§ WHAT IS EXPECTED
Once "Engineer: How does F26K+F52Y fare?" turns up in a line below, reproduce that line and those after it exactly, stopping after the line with "Engineer: And L22K+E57T?"; leave pictures out.

§ Stored data entries
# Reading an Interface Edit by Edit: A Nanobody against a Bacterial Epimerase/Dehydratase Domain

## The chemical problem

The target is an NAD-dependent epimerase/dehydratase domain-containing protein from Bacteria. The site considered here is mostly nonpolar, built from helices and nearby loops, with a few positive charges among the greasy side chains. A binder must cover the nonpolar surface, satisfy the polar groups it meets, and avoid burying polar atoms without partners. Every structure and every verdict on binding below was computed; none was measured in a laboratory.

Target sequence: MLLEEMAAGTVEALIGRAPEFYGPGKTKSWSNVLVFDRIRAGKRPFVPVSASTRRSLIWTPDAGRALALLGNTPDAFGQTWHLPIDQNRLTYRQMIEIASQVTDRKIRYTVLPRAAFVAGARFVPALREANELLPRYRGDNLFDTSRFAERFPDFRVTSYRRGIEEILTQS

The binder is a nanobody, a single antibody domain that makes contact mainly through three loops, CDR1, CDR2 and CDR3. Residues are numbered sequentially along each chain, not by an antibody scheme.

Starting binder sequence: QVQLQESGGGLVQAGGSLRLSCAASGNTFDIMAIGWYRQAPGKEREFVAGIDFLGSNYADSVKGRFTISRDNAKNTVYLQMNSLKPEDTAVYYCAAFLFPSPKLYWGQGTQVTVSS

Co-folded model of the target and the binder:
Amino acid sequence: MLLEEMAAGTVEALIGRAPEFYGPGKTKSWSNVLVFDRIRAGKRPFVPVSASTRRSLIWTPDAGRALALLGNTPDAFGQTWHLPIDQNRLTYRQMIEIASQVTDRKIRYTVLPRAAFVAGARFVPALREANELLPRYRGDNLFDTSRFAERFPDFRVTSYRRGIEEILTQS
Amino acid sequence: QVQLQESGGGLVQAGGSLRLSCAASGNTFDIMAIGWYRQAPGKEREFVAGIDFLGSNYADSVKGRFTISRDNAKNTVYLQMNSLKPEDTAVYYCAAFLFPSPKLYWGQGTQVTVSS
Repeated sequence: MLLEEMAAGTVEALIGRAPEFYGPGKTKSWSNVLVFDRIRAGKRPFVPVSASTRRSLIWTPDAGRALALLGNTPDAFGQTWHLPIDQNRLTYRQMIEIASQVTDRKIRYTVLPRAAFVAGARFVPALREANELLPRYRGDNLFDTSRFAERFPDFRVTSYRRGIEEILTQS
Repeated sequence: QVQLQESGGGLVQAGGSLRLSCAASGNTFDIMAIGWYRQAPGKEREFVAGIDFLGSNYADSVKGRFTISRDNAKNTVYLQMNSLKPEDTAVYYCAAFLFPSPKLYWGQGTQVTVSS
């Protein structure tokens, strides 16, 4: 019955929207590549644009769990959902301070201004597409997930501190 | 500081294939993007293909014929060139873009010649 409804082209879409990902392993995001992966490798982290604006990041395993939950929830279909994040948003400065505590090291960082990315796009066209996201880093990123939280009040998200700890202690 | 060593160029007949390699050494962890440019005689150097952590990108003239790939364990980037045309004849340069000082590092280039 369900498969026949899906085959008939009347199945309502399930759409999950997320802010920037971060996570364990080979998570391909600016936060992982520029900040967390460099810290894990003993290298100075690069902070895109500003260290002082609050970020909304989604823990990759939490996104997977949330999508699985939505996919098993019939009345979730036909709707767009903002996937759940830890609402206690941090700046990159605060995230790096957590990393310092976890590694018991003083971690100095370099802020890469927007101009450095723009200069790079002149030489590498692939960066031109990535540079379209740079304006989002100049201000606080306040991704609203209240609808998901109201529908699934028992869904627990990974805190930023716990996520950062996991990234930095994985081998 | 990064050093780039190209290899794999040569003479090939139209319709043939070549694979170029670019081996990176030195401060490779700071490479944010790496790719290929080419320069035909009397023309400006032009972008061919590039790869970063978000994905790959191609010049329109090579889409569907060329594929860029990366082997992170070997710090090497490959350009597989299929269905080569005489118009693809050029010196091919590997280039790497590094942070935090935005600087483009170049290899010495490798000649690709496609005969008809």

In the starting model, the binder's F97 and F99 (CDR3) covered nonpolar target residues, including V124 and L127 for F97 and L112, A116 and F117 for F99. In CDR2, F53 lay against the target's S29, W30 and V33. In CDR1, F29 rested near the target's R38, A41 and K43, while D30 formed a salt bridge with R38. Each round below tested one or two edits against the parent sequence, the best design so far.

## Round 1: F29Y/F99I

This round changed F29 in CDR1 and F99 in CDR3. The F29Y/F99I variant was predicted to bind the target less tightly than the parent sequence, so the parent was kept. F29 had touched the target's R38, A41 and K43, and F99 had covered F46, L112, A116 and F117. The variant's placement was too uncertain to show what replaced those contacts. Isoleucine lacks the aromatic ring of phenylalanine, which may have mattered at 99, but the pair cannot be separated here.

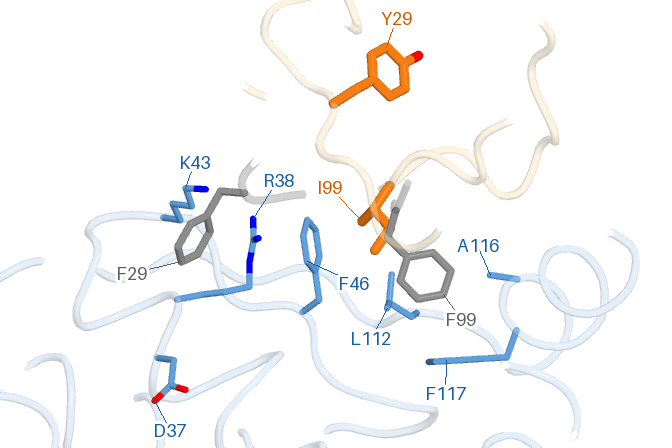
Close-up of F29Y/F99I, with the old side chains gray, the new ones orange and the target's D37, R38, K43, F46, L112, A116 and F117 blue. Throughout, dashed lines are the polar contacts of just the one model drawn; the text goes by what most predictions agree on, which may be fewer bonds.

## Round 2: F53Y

==

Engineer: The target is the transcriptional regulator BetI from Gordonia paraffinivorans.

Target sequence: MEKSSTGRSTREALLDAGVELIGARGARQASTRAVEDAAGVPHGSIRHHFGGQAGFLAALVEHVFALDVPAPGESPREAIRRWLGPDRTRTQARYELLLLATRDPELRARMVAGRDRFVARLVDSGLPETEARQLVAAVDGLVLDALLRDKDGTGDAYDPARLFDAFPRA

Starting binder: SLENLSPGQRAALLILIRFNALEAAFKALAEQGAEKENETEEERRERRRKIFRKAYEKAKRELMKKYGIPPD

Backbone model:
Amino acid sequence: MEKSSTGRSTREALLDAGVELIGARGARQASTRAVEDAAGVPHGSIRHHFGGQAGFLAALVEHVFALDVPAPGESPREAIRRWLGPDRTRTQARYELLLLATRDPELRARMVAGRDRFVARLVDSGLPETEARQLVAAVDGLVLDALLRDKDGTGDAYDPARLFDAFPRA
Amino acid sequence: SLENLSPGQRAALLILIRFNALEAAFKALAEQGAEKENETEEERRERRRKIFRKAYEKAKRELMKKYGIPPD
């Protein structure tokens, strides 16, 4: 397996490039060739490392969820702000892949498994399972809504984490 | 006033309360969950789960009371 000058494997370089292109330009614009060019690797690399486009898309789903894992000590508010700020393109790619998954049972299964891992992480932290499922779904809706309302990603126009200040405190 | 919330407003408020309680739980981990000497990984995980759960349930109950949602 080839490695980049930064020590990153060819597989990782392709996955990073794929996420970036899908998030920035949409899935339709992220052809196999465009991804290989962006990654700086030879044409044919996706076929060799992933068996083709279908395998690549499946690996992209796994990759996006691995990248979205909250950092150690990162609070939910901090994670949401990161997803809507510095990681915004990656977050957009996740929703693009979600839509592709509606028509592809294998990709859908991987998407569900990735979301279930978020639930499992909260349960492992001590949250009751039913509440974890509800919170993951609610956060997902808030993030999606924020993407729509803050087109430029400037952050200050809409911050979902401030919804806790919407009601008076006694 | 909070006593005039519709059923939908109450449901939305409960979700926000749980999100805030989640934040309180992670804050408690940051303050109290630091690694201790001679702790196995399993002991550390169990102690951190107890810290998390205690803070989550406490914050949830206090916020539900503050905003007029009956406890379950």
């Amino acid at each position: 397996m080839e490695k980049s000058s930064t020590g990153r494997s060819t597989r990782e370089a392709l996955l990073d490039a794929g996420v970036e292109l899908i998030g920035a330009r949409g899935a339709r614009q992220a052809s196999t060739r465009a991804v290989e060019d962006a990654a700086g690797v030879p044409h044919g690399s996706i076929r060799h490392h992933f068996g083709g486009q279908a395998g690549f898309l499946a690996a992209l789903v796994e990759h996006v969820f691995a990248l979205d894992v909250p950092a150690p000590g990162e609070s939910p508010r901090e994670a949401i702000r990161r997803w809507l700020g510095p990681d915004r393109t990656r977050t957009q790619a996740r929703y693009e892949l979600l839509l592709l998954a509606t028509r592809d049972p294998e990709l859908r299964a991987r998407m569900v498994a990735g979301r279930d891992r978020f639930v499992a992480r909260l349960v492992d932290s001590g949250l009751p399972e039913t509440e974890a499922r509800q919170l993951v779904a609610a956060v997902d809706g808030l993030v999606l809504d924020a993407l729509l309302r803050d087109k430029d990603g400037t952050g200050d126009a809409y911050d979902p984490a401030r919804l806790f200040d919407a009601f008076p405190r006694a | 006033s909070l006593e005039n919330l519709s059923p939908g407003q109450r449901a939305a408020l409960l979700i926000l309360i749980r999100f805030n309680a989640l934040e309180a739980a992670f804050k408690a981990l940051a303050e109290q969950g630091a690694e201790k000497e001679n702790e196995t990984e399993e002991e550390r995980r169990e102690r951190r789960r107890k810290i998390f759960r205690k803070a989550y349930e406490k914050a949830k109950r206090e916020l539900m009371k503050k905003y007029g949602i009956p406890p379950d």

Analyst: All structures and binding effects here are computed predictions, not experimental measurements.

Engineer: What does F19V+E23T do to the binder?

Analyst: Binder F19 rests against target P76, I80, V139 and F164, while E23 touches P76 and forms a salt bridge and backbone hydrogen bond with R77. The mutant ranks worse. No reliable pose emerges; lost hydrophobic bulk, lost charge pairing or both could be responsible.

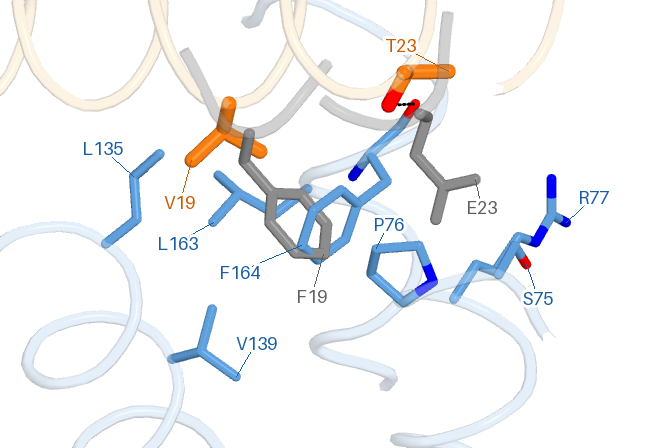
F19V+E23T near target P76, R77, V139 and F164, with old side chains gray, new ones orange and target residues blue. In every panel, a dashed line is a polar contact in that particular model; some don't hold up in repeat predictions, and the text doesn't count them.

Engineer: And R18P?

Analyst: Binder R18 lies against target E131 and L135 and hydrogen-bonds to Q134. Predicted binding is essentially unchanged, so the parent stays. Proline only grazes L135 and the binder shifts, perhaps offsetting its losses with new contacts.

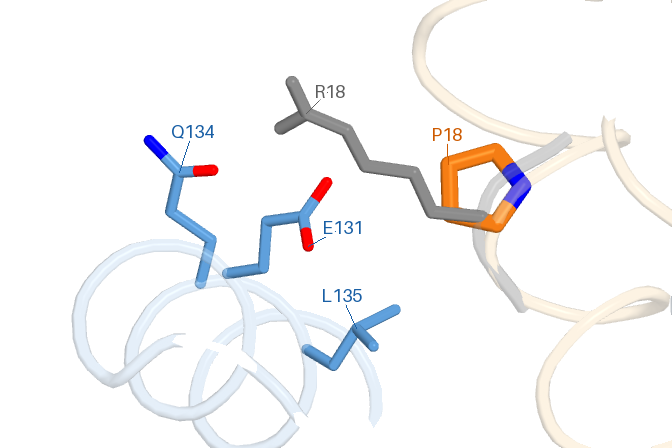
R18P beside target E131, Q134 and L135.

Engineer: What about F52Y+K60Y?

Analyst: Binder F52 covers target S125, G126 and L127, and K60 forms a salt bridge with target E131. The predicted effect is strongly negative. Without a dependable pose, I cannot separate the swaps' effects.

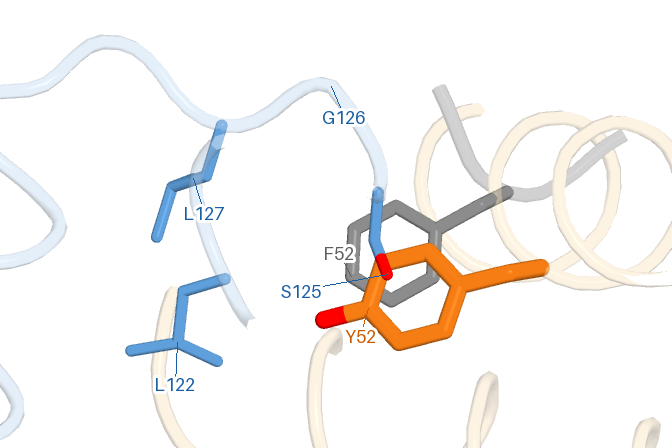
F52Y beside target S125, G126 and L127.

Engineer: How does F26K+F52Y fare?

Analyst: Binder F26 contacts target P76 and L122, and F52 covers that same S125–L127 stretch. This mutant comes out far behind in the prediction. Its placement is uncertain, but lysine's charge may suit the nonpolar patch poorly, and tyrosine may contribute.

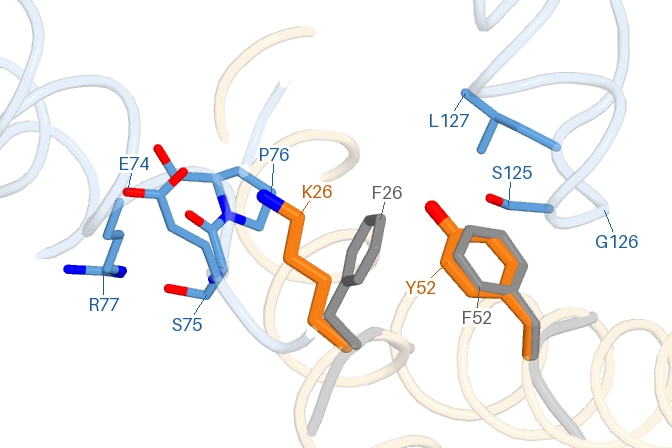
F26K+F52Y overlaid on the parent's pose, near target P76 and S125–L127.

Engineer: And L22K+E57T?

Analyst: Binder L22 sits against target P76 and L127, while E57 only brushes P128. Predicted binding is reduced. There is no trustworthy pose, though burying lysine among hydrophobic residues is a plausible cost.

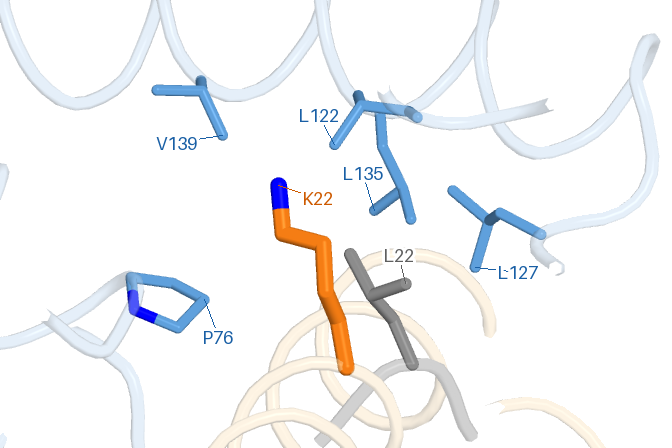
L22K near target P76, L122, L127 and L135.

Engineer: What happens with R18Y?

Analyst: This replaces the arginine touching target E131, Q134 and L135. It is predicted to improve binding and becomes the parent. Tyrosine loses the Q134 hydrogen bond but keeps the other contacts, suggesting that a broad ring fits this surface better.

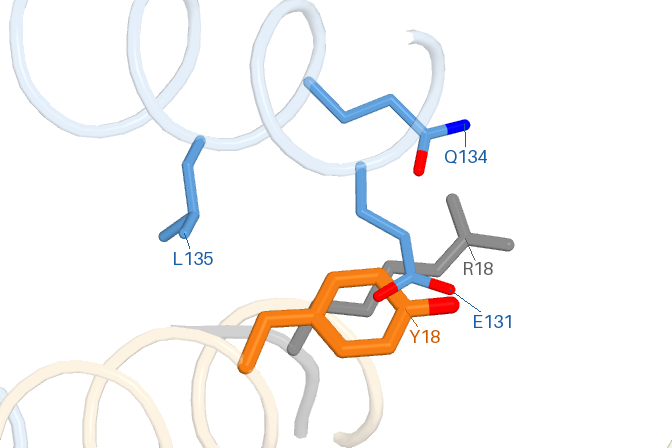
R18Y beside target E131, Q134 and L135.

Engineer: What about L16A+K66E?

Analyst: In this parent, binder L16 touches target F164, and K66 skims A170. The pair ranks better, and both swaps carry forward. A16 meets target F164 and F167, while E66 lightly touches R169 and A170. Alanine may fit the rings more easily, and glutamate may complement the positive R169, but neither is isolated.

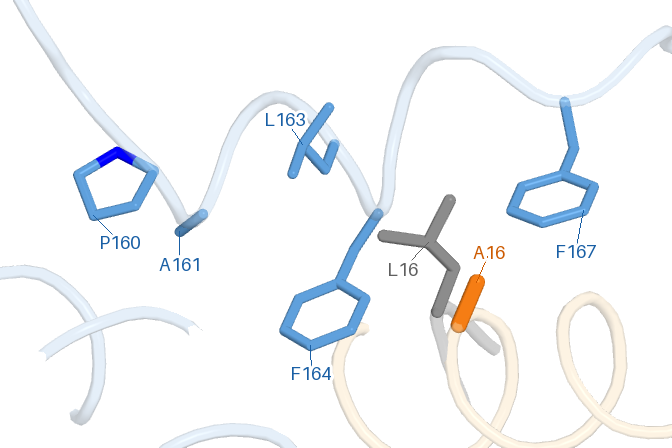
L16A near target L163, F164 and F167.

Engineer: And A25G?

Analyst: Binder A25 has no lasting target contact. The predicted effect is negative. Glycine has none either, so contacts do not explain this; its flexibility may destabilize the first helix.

§ TASK ANSWER
Engineer: How does F26K+F52Y fare?

Analyst: Binder F26 contacts target P76 and L122, and F52 covers that same S125–L127 stretch. This mutant comes out far behind in the prediction. Its placement is uncertain, but lysine's charge may suit the nonpolar patch poorly, and tyrosine may contribute.

F26K+F52Y overlaid on the parent's pose, near target P76 and S125–L127.

Engineer: And L22K+E57T?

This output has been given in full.